Creative AI meetup #17: Hopes and Fears for AI

This month’s Creative AI meetup was on the topic of Hopes and Fears for AI. The talk once again featured two speakers, both from a more scientific / academic background than previous meetups, which usually featured one artist and one scholar.

First up, Beth Singler (Faraday Institute for Science and Religion / Centre for the Future of Intelligence) considered the influence of current dominant narratives around AI.

Her talk was on the topic of “Prophecy or Prediction? Artificial Intelligence and Imagining the Future”
The stories that we tell ourselves about artificial intelligence influence the development of the technology itself. This talk will consider the influence of current dominant narratives – shared through the press and through media such as television, film, and memes – and how those stories can present as prediction while containing elements of prophetic judgement within them. The role of specific charismatic voices such as Ray Kurzweil, the “Prophet of Both Techno-Doom and Techno-Salvation” (Motherboard 2011) in perpetuating and shaping accounts of the future will also be considered, as well as the purpose of such accounts. How such eschatological or apocalyptic accounts affect individuals will also be addressed, with reference to accounts of anxiety and fear, along with how far future stories and imagery might serve to prevent public engagement with more near future issues.

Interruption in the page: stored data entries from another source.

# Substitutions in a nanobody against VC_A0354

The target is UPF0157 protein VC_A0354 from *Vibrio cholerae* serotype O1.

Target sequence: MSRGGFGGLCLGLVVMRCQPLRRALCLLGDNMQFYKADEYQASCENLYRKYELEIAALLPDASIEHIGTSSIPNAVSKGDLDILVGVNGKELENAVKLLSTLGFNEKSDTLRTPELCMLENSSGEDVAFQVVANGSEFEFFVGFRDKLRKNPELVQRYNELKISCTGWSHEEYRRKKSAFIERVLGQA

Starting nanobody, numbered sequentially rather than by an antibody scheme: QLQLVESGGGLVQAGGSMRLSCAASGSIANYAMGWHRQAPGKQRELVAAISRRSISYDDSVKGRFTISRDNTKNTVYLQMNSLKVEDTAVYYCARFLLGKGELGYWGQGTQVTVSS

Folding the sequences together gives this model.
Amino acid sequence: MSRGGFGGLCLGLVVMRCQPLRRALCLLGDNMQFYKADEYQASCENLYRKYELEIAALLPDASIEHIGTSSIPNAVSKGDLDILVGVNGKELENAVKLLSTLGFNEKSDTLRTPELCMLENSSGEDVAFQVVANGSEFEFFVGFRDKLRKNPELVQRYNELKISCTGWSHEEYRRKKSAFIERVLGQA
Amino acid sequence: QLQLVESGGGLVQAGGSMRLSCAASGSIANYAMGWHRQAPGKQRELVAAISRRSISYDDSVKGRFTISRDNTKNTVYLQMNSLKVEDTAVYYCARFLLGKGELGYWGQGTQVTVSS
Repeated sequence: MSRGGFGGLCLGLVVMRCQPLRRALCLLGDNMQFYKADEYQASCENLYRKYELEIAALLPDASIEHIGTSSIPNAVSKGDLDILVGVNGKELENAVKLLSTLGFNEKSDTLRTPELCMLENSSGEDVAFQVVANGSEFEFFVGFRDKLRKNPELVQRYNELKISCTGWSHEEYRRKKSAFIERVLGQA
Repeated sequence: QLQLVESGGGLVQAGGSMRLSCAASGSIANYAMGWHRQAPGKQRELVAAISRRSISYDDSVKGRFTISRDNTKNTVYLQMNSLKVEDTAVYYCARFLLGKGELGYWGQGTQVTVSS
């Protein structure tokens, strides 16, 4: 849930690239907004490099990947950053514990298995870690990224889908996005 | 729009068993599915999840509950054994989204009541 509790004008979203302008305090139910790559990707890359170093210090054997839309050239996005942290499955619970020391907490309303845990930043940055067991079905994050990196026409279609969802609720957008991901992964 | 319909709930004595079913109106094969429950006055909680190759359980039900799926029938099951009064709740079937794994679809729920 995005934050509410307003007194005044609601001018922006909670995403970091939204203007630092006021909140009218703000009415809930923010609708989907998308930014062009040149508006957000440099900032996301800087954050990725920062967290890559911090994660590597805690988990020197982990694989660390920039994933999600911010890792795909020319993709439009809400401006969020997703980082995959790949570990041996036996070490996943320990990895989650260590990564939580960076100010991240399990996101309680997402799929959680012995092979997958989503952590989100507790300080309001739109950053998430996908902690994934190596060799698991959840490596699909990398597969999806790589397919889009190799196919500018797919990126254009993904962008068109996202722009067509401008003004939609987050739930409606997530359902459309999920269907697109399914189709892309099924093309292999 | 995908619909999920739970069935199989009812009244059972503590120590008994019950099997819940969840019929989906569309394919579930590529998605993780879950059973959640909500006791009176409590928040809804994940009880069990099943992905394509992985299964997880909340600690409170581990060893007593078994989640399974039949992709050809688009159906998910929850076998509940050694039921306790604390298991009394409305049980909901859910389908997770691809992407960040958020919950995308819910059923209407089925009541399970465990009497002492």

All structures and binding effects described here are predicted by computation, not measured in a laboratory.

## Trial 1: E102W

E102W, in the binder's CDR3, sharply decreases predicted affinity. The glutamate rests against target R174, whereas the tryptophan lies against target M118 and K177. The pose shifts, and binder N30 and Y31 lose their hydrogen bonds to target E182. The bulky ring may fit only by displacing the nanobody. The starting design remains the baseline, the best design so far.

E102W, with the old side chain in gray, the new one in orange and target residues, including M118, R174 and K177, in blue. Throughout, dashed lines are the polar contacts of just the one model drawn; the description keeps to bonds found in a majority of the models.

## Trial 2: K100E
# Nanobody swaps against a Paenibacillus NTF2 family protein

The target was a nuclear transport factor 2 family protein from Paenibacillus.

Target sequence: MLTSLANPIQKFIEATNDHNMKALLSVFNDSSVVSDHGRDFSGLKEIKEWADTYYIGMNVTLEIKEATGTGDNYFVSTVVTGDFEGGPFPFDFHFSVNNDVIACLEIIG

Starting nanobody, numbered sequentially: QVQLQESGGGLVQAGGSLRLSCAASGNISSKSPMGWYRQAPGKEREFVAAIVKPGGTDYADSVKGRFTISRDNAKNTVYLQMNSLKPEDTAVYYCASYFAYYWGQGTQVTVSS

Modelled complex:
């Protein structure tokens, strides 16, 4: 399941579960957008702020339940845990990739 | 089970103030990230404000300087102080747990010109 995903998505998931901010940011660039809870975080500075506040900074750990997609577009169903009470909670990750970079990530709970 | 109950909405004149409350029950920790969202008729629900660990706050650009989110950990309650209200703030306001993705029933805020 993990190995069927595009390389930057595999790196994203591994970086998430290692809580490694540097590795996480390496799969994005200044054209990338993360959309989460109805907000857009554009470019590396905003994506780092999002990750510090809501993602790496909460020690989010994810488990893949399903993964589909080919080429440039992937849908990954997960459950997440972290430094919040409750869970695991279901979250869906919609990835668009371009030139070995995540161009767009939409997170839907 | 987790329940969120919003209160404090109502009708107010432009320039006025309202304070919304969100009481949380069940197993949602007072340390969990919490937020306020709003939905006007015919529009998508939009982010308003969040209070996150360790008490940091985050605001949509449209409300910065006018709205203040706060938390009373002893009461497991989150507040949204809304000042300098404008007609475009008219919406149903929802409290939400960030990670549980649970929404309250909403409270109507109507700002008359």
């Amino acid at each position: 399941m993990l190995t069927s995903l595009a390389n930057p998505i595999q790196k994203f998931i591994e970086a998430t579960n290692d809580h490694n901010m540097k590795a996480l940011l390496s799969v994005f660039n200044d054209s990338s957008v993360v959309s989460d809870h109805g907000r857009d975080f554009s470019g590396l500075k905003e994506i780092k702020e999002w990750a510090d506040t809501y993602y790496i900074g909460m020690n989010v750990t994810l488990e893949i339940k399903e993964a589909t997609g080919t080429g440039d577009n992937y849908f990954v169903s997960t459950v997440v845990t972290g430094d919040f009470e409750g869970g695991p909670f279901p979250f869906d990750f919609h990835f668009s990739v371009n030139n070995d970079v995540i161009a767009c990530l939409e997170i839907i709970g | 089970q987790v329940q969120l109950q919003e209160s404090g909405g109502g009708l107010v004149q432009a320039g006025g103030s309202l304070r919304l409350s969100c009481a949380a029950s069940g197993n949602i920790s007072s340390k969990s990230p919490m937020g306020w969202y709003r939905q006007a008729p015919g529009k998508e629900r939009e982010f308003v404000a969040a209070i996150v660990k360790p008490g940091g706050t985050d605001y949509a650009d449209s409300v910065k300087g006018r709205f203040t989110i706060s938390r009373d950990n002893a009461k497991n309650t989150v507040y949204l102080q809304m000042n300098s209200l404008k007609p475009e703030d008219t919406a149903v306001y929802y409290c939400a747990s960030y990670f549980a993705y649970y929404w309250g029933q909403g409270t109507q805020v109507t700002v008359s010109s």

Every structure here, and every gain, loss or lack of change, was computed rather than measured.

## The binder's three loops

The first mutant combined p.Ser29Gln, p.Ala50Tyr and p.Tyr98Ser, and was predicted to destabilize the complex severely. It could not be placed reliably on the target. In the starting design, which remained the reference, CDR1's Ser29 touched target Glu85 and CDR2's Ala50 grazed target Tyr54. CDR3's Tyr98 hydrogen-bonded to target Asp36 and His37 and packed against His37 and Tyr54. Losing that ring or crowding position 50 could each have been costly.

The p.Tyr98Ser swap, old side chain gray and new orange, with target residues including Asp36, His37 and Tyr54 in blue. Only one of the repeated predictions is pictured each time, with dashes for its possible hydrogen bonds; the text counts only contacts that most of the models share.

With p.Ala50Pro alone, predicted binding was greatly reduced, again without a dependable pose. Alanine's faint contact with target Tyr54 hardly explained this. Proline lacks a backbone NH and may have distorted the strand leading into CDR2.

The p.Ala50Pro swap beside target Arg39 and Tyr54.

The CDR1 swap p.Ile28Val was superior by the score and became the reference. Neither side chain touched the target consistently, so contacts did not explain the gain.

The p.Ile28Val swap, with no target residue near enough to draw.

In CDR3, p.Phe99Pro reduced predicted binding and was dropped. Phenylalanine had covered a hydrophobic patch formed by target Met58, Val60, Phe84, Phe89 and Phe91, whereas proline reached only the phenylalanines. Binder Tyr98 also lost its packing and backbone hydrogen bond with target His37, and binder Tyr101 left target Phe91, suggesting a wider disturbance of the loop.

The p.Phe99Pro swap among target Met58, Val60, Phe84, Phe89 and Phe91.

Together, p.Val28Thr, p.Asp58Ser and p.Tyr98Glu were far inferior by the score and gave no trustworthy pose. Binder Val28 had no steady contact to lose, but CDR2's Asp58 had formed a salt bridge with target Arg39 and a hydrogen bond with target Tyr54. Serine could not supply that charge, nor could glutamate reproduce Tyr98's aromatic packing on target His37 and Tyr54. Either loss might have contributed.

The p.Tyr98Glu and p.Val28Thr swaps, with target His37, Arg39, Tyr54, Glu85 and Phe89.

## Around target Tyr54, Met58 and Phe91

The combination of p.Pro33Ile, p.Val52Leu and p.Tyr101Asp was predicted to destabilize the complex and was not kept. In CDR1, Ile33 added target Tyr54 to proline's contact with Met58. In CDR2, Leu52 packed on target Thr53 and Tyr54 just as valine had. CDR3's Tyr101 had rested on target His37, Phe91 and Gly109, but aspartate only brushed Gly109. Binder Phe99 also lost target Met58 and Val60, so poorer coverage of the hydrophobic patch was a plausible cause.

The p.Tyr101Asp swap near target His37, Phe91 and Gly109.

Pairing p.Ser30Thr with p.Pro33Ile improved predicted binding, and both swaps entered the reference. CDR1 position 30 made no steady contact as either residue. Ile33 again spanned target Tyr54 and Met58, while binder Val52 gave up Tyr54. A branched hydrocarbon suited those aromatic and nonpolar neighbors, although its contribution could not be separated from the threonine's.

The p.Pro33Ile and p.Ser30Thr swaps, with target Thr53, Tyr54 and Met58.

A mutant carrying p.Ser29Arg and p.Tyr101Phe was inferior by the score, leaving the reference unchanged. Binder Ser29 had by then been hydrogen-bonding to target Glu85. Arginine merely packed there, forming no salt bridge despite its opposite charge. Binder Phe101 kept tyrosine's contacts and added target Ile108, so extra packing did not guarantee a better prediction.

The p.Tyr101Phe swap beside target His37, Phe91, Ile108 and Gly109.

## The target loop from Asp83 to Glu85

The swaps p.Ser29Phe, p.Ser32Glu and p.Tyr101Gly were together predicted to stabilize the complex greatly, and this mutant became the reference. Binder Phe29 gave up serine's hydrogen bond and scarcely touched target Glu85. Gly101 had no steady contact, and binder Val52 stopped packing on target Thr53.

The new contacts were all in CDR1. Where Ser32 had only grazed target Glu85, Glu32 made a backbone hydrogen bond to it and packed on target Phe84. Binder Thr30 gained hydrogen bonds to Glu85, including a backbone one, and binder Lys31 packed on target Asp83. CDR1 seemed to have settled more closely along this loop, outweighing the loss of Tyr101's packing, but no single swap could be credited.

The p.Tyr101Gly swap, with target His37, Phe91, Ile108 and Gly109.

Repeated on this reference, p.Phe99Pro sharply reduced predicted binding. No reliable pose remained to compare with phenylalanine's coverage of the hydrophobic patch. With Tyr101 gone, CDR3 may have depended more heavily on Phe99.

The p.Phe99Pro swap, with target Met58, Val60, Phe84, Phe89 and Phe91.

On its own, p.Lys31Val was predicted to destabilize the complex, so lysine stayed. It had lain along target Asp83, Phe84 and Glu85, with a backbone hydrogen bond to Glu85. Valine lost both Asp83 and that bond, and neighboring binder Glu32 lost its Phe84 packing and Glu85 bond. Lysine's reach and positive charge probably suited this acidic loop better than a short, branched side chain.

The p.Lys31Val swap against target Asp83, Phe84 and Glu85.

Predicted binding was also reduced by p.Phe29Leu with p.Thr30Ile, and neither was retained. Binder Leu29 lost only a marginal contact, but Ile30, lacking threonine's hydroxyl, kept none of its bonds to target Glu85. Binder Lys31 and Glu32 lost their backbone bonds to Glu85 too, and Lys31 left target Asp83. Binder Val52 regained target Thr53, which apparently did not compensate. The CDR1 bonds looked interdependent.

Dr Beth Singler is the Research Associate on the “Human Identity in an age of Nearly-Human Machines” project at the Faraday Institute for Science and Religion. She is exploring the social, ethical, philosophical and religious implications of advances in Artificial Intelligence and robotics. As a part of the project she is producing a series of short documentaries, including Pain in the Machine, which won the 2017 AHRC Best Research Film of the Year Award. Beth is also an Associate Research Fellow at the Leverhulme Centre for the Future of Intelligence, collaborating on a project on AI Narratives.

The second speaker was Matthew Crosby, a postdoc at Imperial working on the Kinds of Intelligence project as part of the Leverhulme Centre for the Future of Intelligence. He is interested in the relationship between different forms of intelligence (especially artificial), and consciousness. He maintains a blog on consciousness and the future of intelligence at mdcrosby.com/blog, where you can also find more information about his work.

He discussed “AI Suffering”
AI has the potential to change human lives for better and for worse. This is a general property of technological advances, which have previously brought greater (technological) power, and, with that, greater (moral) responsibility. What is different about AI, however, is the possibility of creating sentient entities, for which we may be morally responsible. By creating such entities, we risk increasing the amount of suffering in the world – not for us, but for them. Thomas Metzinger has called for a moratorium on any AI research that could result in AI entities that suffer. However, it is not clear exactly which research constitutes a risk. Metzinger focuses on research into conscious AI. I believe this is too narrow. In this talk I will argue that all progress in AI is progress towards creating entities with a capacity for suffering. AI suffering may be inevitable. It may also be a moral necessity.